Engineering for Biology
🦠 Researchers frequently combine hands-on fieldwork with technological innovation to acquire new data sets and perspectives on biological problems. NOAA's Office of Ocean Exploration and Research provides a lesson plan for students in grades 7-8 to introduce different types of underwater sampling vehicles and explore what types of experiments they carry out.
🦠 In another lesson plan from NOAA's OOER, students do research on current deep sea autonomous vehicles, then design and build a prototype submersible with available materials. The lesson plan can be adapted to be built and tested remotely from campus, or the experiment can be transitioned to a design challenge.
Chemistry Made Easy
This lesson plan designed by Mary C. Curran and Alison Robertson for 6-8 grades, makes learning chemistry easy by incorporating marine chemistry and coral reef biodiversity through hands-on activities and discussion. Students learn about photosynthesis, marine food webs, harmful algae chemicals and distribution, and the negative effects of algal toxins on humans and marine organisms. They construct their own molecules and build a food web to understand why chemistry matters in coral reef ecosystems. Students then can brainstorm how we might track and prevent these negative impacts. These activities have been shared with high schoolers and can also be adapted for the visually impaired.

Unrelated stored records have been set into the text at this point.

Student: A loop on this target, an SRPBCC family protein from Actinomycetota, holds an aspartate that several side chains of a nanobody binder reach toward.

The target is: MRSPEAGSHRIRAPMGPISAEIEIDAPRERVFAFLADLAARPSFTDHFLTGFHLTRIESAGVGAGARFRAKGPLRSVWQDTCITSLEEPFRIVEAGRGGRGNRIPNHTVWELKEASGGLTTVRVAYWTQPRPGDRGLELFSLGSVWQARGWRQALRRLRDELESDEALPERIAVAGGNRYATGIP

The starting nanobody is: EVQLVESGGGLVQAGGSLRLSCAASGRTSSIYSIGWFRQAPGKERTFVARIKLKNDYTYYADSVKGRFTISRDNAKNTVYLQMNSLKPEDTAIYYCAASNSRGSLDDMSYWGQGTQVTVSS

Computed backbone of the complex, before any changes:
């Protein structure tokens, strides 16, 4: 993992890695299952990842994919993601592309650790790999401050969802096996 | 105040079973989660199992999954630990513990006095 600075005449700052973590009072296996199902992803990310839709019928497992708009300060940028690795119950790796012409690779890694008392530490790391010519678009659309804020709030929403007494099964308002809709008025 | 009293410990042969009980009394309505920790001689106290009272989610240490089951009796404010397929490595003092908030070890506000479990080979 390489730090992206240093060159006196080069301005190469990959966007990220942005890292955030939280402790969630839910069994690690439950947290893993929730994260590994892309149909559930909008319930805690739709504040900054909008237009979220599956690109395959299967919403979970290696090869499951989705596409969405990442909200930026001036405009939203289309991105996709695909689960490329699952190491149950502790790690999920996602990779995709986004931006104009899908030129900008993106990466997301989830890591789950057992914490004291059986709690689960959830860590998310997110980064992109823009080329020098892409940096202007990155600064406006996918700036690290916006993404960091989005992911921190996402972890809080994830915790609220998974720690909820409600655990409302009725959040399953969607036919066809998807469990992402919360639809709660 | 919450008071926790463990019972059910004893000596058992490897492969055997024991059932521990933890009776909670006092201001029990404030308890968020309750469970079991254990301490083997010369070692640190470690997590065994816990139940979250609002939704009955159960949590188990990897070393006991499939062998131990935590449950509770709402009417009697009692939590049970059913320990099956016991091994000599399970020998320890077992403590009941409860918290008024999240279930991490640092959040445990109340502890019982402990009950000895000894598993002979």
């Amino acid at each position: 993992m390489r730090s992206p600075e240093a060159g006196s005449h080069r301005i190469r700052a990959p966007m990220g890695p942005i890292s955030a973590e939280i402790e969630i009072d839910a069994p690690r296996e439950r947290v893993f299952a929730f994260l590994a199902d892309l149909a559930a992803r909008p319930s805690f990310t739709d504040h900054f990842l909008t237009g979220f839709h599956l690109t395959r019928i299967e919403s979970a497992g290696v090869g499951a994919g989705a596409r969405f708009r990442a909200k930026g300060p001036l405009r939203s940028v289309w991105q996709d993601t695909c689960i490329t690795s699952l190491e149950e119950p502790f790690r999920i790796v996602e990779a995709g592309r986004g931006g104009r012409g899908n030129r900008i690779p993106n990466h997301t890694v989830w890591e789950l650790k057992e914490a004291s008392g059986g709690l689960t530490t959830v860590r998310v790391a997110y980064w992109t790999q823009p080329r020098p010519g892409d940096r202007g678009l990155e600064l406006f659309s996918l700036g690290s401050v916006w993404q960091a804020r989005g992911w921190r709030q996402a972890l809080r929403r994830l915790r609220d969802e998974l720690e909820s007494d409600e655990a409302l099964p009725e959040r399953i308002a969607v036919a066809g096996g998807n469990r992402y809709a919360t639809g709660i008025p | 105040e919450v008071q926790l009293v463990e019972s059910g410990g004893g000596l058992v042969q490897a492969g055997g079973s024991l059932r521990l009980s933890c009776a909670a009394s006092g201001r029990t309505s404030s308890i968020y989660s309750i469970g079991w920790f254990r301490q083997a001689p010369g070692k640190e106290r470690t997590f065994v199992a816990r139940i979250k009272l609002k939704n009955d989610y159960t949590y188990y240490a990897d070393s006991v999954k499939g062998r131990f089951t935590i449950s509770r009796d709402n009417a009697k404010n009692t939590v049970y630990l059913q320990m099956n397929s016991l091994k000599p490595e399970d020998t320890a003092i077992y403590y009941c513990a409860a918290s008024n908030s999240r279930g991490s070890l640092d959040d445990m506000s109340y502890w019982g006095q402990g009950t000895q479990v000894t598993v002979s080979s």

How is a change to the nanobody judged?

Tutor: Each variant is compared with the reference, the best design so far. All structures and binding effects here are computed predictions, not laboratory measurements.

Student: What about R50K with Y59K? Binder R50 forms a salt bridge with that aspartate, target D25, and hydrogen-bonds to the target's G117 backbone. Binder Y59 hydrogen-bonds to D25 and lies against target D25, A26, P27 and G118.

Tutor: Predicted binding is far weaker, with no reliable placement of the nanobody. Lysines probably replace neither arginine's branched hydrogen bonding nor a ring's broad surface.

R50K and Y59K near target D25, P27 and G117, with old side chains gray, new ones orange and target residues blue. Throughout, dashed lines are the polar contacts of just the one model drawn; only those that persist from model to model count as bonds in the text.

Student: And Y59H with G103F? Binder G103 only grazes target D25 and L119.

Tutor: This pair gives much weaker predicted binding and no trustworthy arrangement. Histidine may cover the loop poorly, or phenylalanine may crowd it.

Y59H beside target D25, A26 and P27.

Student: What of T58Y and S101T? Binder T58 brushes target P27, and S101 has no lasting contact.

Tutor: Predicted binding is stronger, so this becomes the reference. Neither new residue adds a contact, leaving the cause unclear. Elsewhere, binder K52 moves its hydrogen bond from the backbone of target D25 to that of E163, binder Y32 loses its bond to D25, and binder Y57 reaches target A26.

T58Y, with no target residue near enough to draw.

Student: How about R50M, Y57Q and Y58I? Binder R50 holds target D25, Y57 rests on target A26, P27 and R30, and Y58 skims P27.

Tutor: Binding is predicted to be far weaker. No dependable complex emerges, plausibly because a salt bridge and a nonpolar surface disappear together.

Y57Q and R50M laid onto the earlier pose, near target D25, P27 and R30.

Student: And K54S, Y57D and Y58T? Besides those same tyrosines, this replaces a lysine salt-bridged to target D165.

Courtesy of NOAA's National Centers for Coastal Ocean Science, this guided research project for students in grades 9-12 introduces the human health hazards and toxic syndromes associated with harmful algal blooms. Students research the organisms, impacts, and mitigation strategies for a variety of HABs independently and present their findings to the group.
This guided research project from National Geographic, aimed at students in grades 9-12, explores concepts including water quality, HABs, eutrophication, and dead zones. It encourages students to form and debate hypotheses surrounding both hypothetical and real-world HAB situations.
Students can explore the multidisciplinary possibilities of algae through material from the University of Michigan's undergraduate course on "Pharmaceutical Discovery from Cyanobacteria". The syllabus may inform student research or lecture topics, and the video is highly informative for describing key concepts and providing a visual for both lab and field work.